### Work task
Copy the records word for word, omitting all pictures.

Stored items from a collection:

↓

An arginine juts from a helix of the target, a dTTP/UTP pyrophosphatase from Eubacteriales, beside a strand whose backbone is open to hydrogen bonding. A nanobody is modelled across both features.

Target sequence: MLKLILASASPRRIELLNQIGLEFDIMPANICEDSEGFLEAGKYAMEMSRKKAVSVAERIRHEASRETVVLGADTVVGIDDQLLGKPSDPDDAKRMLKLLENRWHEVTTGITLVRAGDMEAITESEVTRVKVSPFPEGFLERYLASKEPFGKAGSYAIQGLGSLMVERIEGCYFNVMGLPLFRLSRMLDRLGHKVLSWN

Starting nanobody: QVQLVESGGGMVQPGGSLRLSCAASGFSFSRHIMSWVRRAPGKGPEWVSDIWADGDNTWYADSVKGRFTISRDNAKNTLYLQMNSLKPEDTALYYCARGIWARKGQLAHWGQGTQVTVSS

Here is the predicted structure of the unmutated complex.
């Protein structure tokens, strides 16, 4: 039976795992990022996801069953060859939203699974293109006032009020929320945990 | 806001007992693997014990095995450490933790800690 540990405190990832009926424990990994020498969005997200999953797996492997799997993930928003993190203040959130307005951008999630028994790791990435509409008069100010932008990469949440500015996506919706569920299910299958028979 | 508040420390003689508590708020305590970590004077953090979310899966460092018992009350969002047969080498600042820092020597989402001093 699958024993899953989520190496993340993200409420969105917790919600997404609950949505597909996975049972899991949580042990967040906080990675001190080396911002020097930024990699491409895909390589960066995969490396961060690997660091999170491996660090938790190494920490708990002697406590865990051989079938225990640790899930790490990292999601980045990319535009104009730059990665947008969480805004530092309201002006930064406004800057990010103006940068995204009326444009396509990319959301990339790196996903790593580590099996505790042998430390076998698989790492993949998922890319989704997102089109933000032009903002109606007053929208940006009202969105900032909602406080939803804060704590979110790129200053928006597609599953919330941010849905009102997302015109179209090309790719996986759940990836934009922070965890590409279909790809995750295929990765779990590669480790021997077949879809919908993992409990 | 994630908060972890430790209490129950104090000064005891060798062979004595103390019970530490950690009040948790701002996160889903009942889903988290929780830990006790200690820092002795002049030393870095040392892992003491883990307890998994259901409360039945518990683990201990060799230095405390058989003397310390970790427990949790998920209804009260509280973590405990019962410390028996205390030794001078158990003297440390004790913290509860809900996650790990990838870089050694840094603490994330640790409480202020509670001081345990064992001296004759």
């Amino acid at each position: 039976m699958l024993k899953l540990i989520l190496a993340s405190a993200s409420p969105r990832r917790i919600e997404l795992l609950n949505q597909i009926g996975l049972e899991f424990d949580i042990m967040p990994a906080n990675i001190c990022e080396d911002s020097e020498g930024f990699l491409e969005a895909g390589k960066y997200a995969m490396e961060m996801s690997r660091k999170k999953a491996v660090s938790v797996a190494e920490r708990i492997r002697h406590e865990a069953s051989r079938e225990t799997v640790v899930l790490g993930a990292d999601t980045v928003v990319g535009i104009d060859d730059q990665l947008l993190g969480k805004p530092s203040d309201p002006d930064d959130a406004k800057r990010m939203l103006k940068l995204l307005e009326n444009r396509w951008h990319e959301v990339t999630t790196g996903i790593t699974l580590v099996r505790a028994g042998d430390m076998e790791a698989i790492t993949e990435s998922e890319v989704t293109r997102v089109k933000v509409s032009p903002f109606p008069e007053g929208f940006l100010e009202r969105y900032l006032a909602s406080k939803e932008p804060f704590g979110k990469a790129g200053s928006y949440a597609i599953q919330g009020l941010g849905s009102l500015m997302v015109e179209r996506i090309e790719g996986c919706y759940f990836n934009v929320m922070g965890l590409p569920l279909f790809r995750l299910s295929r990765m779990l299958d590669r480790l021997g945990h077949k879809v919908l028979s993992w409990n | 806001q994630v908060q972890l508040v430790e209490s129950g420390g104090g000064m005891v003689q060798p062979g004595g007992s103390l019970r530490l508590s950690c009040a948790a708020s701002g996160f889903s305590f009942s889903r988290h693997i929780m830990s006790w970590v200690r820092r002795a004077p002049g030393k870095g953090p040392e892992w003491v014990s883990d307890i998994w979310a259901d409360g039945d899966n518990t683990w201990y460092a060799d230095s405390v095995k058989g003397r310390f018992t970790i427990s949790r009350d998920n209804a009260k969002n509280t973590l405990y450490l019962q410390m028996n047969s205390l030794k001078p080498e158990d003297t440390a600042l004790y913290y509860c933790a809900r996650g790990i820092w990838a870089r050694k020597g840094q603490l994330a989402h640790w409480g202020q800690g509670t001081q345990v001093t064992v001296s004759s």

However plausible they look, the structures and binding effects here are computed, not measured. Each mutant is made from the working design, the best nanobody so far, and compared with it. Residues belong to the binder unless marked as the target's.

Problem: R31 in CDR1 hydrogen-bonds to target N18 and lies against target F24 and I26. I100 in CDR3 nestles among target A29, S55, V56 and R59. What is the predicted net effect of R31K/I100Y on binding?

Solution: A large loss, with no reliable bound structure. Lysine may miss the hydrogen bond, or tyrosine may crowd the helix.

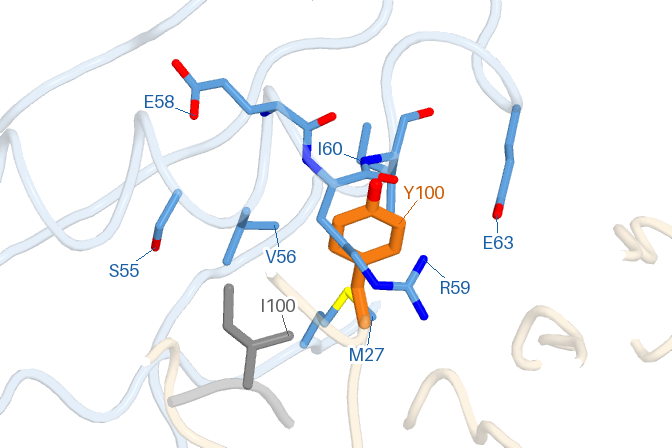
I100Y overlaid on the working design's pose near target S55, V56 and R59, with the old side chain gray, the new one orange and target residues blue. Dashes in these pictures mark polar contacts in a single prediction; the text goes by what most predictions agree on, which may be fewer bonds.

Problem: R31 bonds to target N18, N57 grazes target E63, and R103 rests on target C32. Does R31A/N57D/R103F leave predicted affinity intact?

↑

### Expected answer
An arginine juts from a helix of the target, a dTTP/UTP pyrophosphatase from Eubacteriales, beside a strand whose backbone is open to hydrogen bonding. A nanobody is modelled across both features.

Target sequence: MLKLILASASPRRIELLNQIGLEFDIMPANICEDSEGFLEAGKYAMEMSRKKAVSVAERIRHEASRETVVLGADTVVGIDDQLLGKPSDPDDAKRMLKLLENRWHEVTTGITLVRAGDMEAITESEVTRVKVSPFPEGFLERYLASKEPFGKAGSYAIQGLGSLMVERIEGCYFNVMGLPLFRLSRMLDRLGHKVLSWN

Starting nanobody: QVQLVESGGGMVQPGGSLRLSCAASGFSFSRHIMSWVRRAPGKGPEWVSDIWADGDNTWYADSVKGRFTISRDNAKNTLYLQMNSLKPEDTALYYCARGIWARKGQLAHWGQGTQVTVSS

Here is the predicted structure of the unmutated complex.
């Protein structure tokens, strides 16, 4: 039976795992990022996801069953060859939203699974293109006032009020929320945990 | 806001007992693997014990095995450490933790800690 540990405190990832009926424990990994020498969005997200999953797996492997799997993930928003993190203040959130307005951008999630028994790791990435509409008069100010932008990469949440500015996506919706569920299910299958028979 | 508040420390003689508590708020305590970590004077953090979310899966460092018992009350969002047969080498600042820092020597989402001093 699958024993899953989520190496993340993200409420969105917790919600997404609950949505597909996975049972899991949580042990967040906080990675001190080396911002020097930024990699491409895909390589960066995969490396961060690997660091999170491996660090938790190494920490708990002697406590865990051989079938225990640790899930790490990292999601980045990319535009104009730059990665947008969480805004530092309201002006930064406004800057990010103006940068995204009326444009396509990319959301990339790196996903790593580590099996505790042998430390076998698989790492993949998922890319989704997102089109933000032009903002109606007053929208940006009202969105900032909602406080939803804060704590979110790129200053928006597609599953919330941010849905009102997302015109179209090309790719996986759940990836934009922070965890590409279909790809995750295929990765779990590669480790021997077949879809919908993992409990 | 994630908060972890430790209490129950104090000064005891060798062979004595103390019970530490950690009040948790701002996160889903009942889903988290929780830990006790200690820092002795002049030393870095040392892992003491883990307890998994259901409360039945518990683990201990060799230095405390058989003397310390970790427990949790998920209804009260509280973590405990019962410390028996205390030794001078158990003297440390004790913290509860809900996650790990990838870089050694840094603490994330640790409480202020509670001081345990064992001296004759």
């Amino acid at each position: 039976m699958l024993k899953l540990i989520l190496a993340s405190a993200s409420p969105r990832r917790i919600e997404l795992l609950n949505q597909i009926g996975l049972e899991f424990d949580i042990m967040p990994a906080n990675i001190c990022e080396d911002s020097e020498g930024f990699l491409e969005a895909g390589k960066y997200a995969m490396e961060m996801s690997r660091k999170k999953a491996v660090s938790v797996a190494e920490r708990i492997r002697h406590e865990a069953s051989r079938e225990t799997v640790v899930l790490g993930a990292d999601t980045v928003v990319g535009i104009d060859d730059q990665l947008l993190g969480k805004p530092s203040d309201p002006d930064d959130a406004k800057r990010m939203l103006k940068l995204l307005e009326n444009r396509w951008h990319e959301v990339t999630t790196g996903i790593t699974l580590v099996r505790a028994g042998d430390m076998e790791a698989i790492t993949e990435s998922e890319v989704t293109r997102v089109k933000v509409s032009p903002f109606p008069e007053g929208f940006l100010e009202r969105y900032l006032a909602s406080k939803e932008p804060f704590g979110k990469a790129g200053s928006y949440a597609i599953q919330g009020l941010g849905s009102l500015m997302v015109e179209r996506i090309e790719g996986c919706y759940f990836n934009v929320m922070g965890l590409p569920l279909f790809r995750l299910s295929r990765m779990l299958d590669r480790l021997g945990h077949k879809v919908l028979s993992w409990n | 806001q994630v908060q972890l508040v430790e209490s129950g420390g104090g000064m005891v003689q060798p062979g004595g007992s103390l019970r530490l508590s950690c009040a948790a708020s701002g996160f889903s305590f009942s889903r988290h693997i929780m830990s006790w970590v200690r820092r002795a004077p002049g030393k870095g953090p040392e892992w003491v014990s883990d307890i998994w979310a259901d409360g039945d899966n518990t683990w201990y460092a060799d230095s405390v095995k058989g003397r310390f018992t970790i427990s949790r009350d998920n209804a009260k969002n509280t973590l405990y450490l019962q410390m028996n047969s205390l030794k001078p080498e158990d003297t440390a600042l004790y913290y509860c933790a809900r996650g790990i820092w990838a870089r050694k020597g840094q603490l994330a989402h640790w409480g202020q800690g509670t001081q345990v001093t064992v001296s004759s």

However plausible they look, the structures and binding effects here are computed, not measured. Each mutant is made from the working design, the best nanobody so far, and compared with it. Residues belong to the binder unless marked as the target's.

Problem: R31 in CDR1 hydrogen-bonds to target N18 and lies against target F24 and I26. I100 in CDR3 nestles among target A29, S55, V56 and R59. What is the predicted net effect of R31K/I100Y on binding?

Solution: A large loss, with no reliable bound structure. Lysine may miss the hydrogen bond, or tyrosine may crowd the helix.

I100Y overlaid on the working design's pose near target S55, V56 and R59, with the old side chain gray, the new one orange and target residues blue. Dashes in these pictures mark polar contacts in a single prediction; the text goes by what most predictions agree on, which may be fewer bonds.

Problem: R31 bonds to target N18, N57 grazes target E63, and R103 rests on target C32. Does R31A/N57D/R103F leave predicted affinity intact?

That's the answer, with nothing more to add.